Extracted records:

□ □ □

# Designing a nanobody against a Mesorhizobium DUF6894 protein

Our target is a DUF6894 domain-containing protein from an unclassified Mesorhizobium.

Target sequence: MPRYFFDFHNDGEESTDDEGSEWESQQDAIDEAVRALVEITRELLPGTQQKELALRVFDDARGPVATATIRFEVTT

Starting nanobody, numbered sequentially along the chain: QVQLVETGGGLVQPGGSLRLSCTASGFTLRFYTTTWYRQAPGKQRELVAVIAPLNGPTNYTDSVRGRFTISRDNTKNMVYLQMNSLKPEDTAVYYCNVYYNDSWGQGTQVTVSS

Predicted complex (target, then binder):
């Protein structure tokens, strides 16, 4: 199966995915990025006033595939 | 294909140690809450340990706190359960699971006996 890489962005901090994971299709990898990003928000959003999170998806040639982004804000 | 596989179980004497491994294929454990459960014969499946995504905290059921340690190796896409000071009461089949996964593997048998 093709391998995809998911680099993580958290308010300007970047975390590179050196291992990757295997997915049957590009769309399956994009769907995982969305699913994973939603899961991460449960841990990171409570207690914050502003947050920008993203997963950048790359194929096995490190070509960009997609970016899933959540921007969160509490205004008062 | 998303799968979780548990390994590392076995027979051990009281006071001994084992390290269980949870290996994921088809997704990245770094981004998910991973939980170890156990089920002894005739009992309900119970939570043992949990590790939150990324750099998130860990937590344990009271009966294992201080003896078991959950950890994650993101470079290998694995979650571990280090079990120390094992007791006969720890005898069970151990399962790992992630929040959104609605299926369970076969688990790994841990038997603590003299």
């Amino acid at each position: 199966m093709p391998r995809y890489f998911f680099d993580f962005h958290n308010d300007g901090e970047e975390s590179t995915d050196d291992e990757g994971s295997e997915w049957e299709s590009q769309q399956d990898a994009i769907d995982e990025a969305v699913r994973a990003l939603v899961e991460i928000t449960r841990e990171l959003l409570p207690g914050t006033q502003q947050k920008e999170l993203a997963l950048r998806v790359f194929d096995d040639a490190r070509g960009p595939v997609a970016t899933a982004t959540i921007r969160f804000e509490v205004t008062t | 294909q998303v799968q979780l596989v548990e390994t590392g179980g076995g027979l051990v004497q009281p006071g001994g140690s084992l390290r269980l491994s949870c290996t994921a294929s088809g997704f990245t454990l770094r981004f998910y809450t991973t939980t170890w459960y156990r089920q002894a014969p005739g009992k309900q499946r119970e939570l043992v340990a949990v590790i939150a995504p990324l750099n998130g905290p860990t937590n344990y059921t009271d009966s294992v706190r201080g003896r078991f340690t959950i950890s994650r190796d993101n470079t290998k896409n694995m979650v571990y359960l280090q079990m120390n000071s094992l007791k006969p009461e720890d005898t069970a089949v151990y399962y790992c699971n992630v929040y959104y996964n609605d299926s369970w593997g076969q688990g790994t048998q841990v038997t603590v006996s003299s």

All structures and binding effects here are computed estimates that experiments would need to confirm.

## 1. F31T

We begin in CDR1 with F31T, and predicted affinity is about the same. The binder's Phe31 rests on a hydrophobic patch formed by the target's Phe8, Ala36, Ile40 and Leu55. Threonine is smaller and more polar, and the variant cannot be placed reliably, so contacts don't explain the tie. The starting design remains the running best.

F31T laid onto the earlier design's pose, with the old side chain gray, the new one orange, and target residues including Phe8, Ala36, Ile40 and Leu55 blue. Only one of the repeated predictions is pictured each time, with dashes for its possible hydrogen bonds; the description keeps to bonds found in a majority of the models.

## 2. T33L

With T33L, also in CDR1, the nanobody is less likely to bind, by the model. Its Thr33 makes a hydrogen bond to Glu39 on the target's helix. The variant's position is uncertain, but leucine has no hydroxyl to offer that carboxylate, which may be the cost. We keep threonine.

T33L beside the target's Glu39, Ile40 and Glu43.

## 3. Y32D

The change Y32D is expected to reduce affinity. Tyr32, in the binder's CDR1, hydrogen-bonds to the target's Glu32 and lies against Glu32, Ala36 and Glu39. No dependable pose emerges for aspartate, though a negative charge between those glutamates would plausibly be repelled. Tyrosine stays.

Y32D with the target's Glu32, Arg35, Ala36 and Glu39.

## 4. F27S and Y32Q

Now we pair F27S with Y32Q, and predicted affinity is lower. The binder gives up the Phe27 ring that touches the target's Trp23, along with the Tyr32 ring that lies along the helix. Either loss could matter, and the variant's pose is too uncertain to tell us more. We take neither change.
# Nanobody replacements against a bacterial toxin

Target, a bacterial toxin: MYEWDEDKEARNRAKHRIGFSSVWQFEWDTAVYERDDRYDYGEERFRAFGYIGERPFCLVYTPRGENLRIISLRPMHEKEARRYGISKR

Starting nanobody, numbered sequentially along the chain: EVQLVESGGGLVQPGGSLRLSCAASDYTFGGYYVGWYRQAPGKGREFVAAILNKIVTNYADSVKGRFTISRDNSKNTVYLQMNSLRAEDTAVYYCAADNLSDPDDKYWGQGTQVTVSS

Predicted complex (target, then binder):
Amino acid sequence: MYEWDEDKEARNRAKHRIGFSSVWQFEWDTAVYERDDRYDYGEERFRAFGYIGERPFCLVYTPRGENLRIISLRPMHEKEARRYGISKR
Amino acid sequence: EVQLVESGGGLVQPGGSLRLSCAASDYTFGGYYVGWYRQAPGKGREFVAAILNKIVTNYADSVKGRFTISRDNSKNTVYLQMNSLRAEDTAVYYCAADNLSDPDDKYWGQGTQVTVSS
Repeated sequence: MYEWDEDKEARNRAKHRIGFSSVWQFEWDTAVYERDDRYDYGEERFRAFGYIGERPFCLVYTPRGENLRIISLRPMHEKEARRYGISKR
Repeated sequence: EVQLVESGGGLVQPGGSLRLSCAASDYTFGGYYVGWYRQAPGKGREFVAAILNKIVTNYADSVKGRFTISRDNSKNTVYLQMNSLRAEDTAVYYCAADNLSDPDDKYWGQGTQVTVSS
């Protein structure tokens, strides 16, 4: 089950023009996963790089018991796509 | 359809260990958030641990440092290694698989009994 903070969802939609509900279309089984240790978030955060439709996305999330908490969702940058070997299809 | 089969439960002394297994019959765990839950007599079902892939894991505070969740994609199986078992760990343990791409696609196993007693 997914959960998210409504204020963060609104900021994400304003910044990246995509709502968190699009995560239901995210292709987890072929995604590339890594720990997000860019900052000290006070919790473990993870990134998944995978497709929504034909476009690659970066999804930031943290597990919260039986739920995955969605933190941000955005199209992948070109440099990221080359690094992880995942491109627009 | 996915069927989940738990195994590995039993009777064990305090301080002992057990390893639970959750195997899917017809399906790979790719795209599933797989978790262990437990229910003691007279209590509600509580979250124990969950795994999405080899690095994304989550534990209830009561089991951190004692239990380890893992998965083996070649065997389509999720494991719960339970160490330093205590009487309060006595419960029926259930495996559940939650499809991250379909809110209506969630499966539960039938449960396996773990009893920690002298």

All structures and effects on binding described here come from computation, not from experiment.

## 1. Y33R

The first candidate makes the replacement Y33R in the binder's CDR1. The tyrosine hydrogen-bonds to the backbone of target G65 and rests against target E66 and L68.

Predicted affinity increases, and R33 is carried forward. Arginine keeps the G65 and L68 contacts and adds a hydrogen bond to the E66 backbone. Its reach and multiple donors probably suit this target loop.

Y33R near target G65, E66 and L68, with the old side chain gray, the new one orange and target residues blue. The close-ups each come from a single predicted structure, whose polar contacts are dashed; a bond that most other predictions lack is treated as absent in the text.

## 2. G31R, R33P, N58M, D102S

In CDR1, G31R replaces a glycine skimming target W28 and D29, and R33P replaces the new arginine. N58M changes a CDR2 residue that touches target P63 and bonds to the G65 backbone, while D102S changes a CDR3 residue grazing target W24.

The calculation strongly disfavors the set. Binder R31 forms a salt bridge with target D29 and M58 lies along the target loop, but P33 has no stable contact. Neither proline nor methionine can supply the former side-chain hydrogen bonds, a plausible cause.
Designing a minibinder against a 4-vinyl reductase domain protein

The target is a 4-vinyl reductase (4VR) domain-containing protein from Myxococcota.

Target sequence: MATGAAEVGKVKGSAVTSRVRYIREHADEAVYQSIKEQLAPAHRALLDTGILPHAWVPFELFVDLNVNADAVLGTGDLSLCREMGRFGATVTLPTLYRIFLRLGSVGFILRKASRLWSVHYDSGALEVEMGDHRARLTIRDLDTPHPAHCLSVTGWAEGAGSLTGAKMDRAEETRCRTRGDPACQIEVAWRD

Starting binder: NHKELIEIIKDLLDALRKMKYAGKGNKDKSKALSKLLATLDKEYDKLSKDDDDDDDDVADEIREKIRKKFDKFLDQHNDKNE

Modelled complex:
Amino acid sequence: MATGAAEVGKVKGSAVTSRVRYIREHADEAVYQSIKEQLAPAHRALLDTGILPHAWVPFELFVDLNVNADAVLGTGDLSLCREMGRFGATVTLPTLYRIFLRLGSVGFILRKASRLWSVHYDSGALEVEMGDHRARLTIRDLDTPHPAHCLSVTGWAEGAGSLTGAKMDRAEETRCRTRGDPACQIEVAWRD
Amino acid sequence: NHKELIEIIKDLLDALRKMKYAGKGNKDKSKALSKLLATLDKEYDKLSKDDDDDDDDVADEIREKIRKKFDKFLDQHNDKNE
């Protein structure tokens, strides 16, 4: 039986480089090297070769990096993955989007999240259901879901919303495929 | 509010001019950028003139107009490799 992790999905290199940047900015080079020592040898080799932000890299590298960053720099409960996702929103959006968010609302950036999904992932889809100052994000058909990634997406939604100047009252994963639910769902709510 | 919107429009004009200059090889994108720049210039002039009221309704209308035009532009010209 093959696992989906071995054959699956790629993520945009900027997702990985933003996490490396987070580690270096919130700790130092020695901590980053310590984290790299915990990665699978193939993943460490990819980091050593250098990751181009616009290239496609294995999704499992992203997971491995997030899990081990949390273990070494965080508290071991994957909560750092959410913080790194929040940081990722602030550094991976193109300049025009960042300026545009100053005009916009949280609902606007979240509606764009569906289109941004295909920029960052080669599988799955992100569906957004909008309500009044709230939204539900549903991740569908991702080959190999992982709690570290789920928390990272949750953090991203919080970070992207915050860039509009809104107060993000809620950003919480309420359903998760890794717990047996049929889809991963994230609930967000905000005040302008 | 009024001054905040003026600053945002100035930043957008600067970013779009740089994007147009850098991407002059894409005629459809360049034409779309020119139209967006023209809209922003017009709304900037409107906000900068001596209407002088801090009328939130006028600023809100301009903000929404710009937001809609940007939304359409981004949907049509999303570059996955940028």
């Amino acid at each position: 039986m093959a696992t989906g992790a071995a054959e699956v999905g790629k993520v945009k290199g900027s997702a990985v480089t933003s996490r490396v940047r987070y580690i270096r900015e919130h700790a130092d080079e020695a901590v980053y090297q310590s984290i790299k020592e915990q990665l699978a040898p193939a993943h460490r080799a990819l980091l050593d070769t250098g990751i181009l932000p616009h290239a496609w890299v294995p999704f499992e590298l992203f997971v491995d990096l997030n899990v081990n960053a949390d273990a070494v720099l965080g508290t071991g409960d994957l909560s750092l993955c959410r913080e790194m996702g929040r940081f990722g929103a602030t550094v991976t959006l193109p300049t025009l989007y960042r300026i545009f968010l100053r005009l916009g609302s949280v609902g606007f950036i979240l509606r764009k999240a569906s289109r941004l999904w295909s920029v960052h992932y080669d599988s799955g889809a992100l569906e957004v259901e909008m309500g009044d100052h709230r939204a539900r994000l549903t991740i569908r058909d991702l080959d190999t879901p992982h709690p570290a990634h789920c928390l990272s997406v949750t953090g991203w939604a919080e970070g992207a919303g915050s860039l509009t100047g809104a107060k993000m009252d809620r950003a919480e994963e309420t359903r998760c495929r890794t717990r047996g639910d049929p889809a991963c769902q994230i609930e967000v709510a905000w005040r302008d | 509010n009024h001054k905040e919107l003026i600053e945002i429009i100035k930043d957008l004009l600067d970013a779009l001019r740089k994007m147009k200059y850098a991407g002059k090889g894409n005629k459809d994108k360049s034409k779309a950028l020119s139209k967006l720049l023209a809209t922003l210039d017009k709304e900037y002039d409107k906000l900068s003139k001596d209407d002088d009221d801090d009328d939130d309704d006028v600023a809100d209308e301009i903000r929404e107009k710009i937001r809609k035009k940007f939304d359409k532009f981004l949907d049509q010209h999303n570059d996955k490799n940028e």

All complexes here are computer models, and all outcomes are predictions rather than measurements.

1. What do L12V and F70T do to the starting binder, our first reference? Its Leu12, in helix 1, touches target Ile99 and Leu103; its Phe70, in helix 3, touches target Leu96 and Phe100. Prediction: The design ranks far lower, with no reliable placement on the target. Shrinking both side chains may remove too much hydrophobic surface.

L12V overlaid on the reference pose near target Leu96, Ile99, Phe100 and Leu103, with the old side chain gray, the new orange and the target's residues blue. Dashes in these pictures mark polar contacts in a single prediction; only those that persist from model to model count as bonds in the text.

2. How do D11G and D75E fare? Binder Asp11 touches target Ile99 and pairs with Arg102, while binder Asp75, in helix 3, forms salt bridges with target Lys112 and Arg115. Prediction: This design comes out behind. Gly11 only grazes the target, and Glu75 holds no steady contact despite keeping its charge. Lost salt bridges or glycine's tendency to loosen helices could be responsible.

□ □ □

Among the records above, determine how many lines contain "charge", then report the number only.

2